The Company’s current store footprint exceeds 17,000 locations, which is almost 4x that of Walmart, while continuing to open thousands of new stores per year. This results in Dollar General stores being 10-15 minutes away for many small-town residents vs. Walmart/other retailers being 30+ minutes away. This is a tremendous advantage for the Company’s core retail business, but it also creates a really unique platform for delivery of healthcare services.
Imagine if over time, Dollar General could roll out a small-footprint in-store mini-clinic in each of its locations which would enable customers to walk-in for tele-visits with physicians. Those visits also benefit the Company by driving repeat visits and greater spend in stores, particularly if stores start to stock more healthcare related products. As the shift to value-based care continues and rural managed care gains steam (illustrated by the recent launches of groups like Main Street Health), a company like Dollar General could be well positioned to serve as a conduit to care for its effectively captive, clinician-starved customer base.
I recognize that it sounds a bit absurd. Even if it was feasible, it would take a looong time to reconfigure thousands of stores to accommodate even mini-clinic space, let alone figuring out the right technology stack/staffing/operational plan.

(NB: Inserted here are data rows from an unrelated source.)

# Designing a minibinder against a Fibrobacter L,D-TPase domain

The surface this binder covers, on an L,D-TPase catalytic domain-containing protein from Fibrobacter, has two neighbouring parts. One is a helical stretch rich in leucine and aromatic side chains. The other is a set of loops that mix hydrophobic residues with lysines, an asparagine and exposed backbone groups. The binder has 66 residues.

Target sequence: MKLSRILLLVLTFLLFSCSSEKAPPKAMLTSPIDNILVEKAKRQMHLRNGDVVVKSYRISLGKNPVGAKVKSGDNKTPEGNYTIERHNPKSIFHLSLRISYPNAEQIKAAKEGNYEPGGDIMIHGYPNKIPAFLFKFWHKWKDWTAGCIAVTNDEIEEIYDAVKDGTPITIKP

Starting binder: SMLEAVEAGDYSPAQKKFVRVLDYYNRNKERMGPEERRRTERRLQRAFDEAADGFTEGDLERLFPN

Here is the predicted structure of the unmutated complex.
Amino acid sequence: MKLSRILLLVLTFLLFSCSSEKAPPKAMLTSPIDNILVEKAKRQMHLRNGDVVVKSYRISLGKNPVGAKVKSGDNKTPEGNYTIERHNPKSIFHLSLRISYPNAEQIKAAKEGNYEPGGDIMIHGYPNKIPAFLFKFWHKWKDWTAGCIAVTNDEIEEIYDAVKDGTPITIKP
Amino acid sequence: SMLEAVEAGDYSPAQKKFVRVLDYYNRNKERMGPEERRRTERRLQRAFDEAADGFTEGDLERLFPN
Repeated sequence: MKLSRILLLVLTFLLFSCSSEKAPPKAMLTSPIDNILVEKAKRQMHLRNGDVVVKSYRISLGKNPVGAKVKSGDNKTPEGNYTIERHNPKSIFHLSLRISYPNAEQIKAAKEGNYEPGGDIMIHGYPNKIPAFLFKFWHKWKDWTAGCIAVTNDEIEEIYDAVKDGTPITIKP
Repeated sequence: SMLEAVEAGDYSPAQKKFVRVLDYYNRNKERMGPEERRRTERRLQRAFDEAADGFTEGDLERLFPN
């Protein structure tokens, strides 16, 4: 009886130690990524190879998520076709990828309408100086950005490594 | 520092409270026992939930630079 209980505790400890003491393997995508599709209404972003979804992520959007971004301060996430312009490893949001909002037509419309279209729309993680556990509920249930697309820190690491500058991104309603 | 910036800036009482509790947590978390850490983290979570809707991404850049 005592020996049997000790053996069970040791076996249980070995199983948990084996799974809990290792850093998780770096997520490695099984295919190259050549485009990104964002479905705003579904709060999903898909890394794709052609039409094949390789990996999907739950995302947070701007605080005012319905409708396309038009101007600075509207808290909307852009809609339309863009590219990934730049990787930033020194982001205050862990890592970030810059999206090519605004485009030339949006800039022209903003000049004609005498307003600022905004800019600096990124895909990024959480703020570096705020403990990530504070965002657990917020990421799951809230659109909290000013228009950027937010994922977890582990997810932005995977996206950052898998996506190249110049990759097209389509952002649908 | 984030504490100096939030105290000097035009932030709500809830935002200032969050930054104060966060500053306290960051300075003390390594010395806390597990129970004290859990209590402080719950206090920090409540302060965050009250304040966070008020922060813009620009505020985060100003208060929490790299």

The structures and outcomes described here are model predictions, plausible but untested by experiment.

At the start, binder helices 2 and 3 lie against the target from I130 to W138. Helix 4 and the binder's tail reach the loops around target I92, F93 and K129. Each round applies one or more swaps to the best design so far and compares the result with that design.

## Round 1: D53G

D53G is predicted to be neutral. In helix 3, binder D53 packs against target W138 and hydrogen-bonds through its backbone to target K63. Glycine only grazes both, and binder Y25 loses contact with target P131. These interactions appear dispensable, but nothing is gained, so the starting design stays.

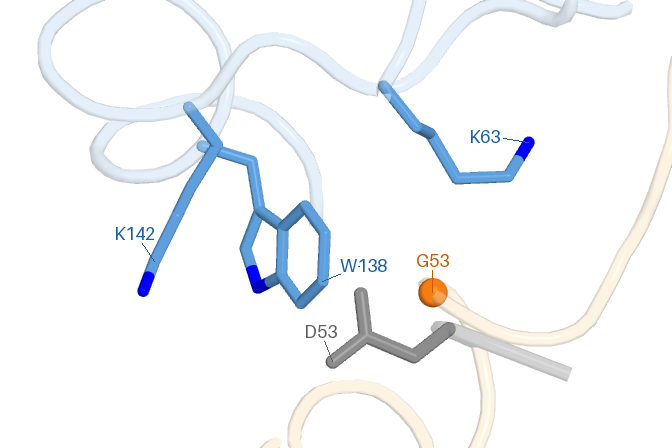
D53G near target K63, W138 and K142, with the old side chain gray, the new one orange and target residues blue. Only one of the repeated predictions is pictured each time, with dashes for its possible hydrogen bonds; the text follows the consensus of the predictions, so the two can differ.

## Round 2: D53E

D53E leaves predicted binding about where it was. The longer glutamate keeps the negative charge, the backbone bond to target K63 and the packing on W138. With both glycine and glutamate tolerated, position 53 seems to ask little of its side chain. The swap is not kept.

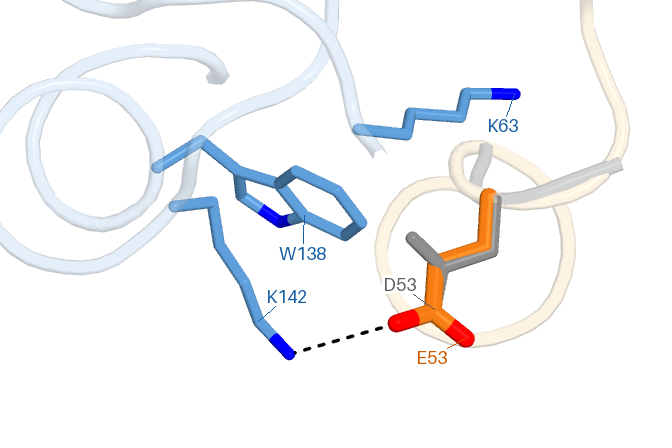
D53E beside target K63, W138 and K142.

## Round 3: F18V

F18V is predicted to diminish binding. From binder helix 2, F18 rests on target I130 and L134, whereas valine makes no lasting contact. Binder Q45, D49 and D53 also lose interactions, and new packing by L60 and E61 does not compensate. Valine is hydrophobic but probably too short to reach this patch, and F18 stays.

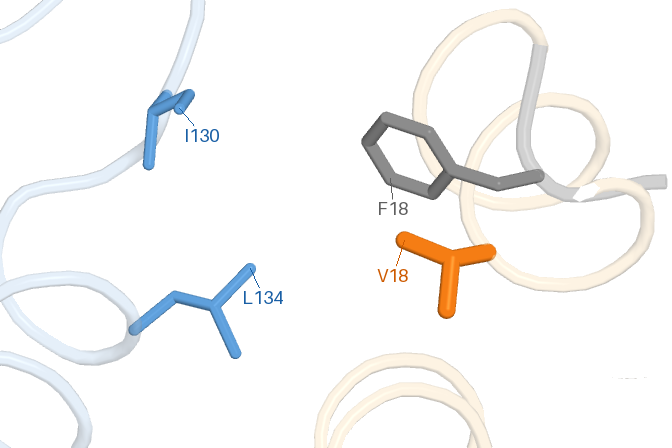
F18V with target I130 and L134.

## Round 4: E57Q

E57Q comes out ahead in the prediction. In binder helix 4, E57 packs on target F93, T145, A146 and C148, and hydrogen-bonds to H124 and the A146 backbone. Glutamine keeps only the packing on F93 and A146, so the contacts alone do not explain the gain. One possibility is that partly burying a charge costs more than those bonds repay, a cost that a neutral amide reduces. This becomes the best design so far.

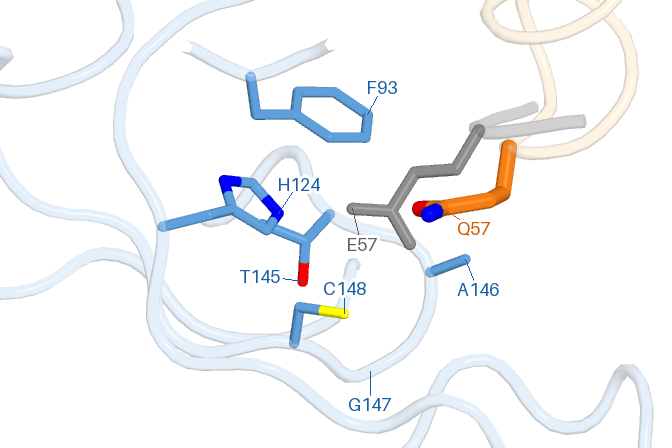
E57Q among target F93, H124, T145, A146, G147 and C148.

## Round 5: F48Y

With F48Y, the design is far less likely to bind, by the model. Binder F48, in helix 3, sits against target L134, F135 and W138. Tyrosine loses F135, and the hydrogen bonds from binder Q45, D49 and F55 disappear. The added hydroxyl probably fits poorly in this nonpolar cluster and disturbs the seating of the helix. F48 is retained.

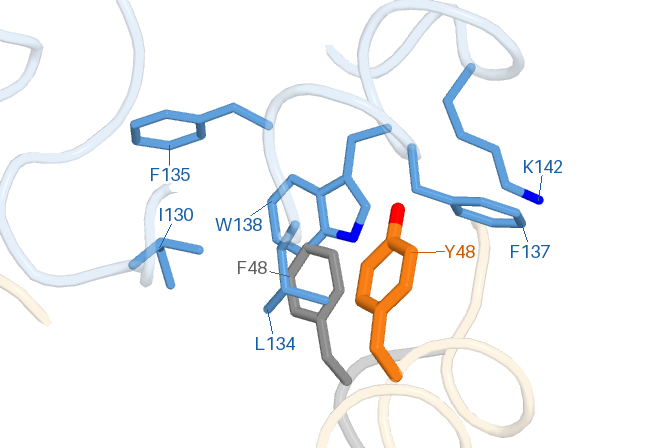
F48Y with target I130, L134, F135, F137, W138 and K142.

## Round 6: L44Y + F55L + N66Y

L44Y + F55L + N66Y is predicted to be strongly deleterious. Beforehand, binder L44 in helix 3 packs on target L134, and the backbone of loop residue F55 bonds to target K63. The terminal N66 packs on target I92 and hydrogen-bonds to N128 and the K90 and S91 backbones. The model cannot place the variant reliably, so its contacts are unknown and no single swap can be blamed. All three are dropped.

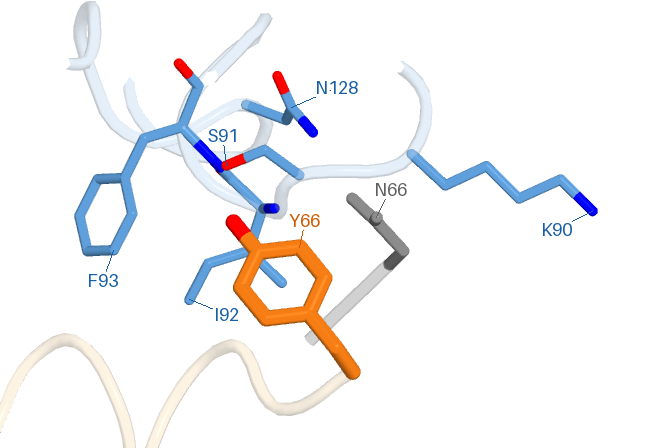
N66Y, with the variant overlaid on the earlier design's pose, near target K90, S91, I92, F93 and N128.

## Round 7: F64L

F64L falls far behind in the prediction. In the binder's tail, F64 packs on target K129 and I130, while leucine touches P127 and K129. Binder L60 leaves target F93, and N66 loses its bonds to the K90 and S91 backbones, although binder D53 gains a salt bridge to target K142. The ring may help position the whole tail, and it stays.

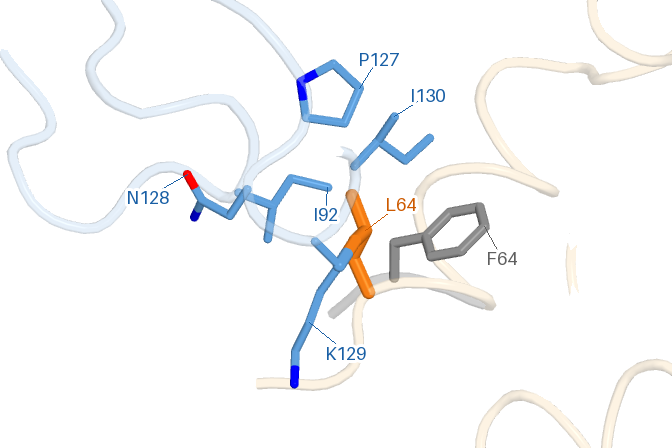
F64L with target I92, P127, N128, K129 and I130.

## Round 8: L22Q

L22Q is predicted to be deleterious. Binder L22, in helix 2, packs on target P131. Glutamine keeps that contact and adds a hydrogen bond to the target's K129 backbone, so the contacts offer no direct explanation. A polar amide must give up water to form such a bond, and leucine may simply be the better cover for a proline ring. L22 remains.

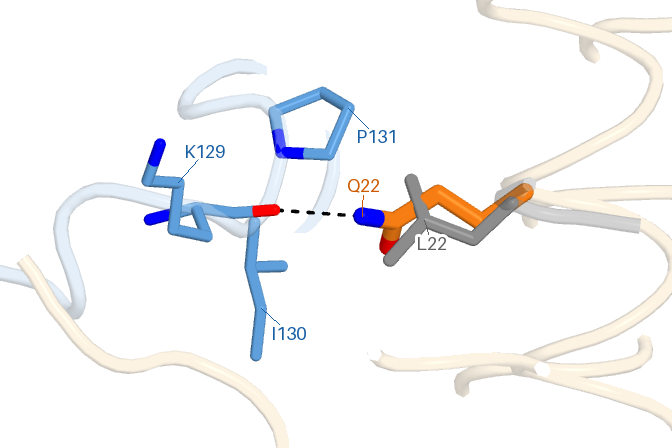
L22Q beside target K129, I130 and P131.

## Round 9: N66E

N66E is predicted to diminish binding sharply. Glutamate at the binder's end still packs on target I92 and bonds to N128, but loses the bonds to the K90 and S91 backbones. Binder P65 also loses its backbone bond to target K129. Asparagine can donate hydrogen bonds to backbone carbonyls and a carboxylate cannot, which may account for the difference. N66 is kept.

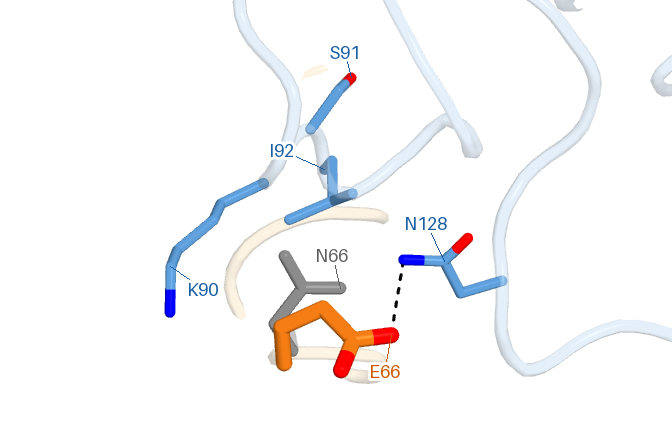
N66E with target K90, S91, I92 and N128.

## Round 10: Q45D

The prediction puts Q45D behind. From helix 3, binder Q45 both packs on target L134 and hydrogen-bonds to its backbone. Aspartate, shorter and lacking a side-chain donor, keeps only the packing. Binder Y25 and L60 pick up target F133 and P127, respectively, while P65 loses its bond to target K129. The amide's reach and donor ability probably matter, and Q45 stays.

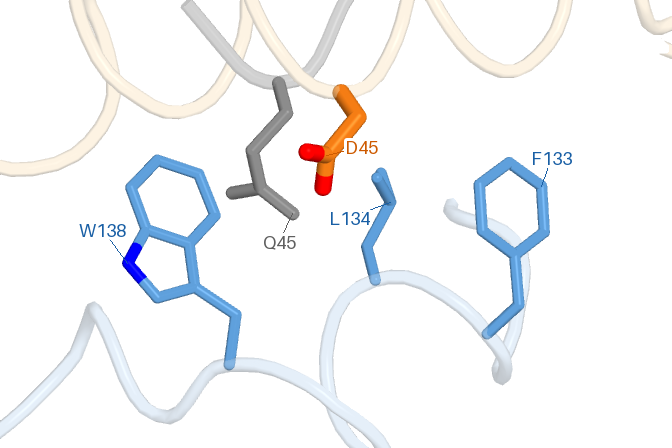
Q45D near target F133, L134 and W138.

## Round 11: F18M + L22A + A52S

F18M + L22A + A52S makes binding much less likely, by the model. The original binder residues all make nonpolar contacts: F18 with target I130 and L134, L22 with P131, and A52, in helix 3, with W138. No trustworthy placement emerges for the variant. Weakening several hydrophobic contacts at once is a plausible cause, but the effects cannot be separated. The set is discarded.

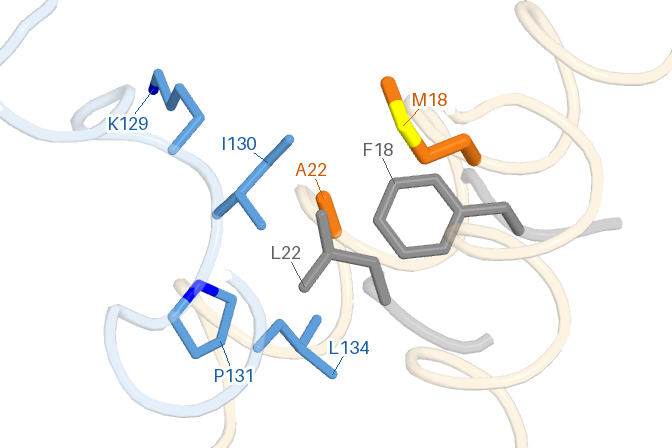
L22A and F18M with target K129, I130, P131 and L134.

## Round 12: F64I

Still, opening 1,000+ stores a year offers ample room for A/B testing these inputs.
Ultimately, there is a credible case that with decent execution, 15 years from now we could really be looking at a world where Dollar General is the nation’s leading healthcare provider.
In the meantime - and particularly in more densely populated areas - brick-and-mortar clinics will continue to have sustainable advantages against virtual-only peers, which should strengthen as competition in the telemedicine space increases.